The collection of data—sequencing genes and finding phenotypes—makes it possible to approach medical decisions with more knowledge than ever before. Yet, as Williams said of this area, “it’s early days.” It’s early days in collecting the data, and maybe even earlier in learning how to use it. The successes so far, though, encourage those in healthcare that combinations of data from genotypes and phenotypes will change medicine in the future, and perhaps even sooner than we think.
A New PHASER
“One advantage of the VA is the very good electronic health records,” said Catherine Chanfreau-Coffinier, a research health scientist at the Veteran’s Administration Informatics Computing Infrastructure in Salt Lake City. “Plus, testing can be centralized in a national lab, and the people have been treated for a very long time.” One new VA project, called PHASER Program, will provide pharmacogenomic testing for veterans by making use of this wide net of treatment. Working with Sanford Imagenetics, which offers a genetic screening test, the program will be free for current VA patients.
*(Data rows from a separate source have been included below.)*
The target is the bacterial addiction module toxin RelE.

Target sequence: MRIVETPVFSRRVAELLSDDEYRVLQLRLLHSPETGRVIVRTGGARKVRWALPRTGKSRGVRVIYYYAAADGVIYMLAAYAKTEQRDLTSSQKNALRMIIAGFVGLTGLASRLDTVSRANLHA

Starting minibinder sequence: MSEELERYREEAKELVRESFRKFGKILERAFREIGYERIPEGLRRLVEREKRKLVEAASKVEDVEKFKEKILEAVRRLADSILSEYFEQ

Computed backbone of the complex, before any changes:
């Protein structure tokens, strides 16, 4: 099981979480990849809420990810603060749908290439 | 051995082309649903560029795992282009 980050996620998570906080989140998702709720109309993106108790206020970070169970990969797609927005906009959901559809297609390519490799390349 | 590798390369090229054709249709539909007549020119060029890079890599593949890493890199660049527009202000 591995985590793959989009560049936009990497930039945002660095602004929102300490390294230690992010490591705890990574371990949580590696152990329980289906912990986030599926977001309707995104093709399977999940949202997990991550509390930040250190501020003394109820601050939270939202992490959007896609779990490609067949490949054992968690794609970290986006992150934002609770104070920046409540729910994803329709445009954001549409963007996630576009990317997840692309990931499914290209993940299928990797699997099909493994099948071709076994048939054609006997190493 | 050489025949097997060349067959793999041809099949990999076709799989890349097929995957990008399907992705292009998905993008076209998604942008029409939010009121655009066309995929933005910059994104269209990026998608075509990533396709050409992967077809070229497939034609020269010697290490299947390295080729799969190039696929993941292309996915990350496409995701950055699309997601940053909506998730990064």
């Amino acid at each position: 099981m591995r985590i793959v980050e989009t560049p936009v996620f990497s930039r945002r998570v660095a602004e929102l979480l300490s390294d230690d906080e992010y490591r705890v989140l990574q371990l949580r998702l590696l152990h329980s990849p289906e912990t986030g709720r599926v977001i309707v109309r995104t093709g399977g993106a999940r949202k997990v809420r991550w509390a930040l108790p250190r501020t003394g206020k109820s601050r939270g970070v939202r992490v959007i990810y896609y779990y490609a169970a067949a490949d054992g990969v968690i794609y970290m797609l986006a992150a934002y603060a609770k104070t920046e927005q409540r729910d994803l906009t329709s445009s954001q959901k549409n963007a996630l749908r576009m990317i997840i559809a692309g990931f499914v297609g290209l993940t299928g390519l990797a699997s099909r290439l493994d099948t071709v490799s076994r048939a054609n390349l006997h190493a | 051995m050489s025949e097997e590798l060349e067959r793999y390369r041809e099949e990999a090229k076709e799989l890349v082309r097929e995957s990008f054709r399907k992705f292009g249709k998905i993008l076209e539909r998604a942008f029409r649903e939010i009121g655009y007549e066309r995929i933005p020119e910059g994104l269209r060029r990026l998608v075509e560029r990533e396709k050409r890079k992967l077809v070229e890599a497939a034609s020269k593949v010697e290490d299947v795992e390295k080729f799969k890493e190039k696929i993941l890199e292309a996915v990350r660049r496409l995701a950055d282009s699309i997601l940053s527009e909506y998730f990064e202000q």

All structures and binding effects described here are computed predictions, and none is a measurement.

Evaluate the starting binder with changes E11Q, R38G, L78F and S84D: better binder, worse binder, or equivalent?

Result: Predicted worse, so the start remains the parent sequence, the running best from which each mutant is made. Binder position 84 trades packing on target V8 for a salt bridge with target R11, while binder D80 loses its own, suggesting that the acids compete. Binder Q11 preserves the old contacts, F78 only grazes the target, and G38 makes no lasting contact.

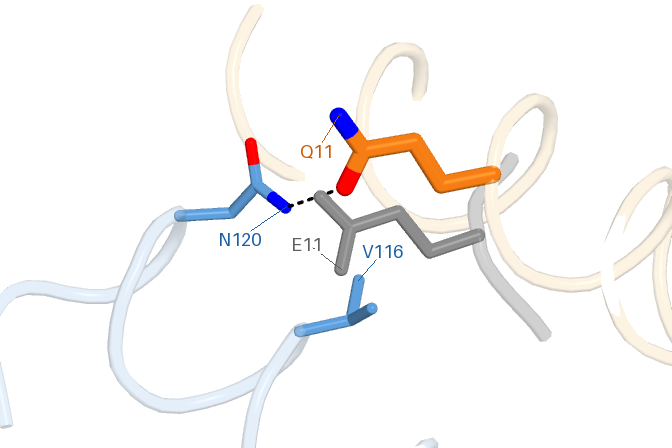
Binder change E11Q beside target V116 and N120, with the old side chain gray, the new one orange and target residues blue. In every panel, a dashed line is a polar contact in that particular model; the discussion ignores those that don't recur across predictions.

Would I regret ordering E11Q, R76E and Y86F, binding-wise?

By 2022, PHASER will test 250,000 U.S. vets from 100 locations. “For patients with a genetic variant, a provider prescribing a drug would get an alert if this patient has a dangerous phenotype,” Chanfreau-Coffinier explained. “It might suggest that the prescriber talk to a pharmacist or use a different medication.”
To make the most use of pharmacogenomics, more healthcare systems must create this kind of large dataset. In the case of the PHASER program, the VA notes that it could take up to two weeks to get the results from a vet’s test. So, collecting data in advance of needing the information will be necessary in the future.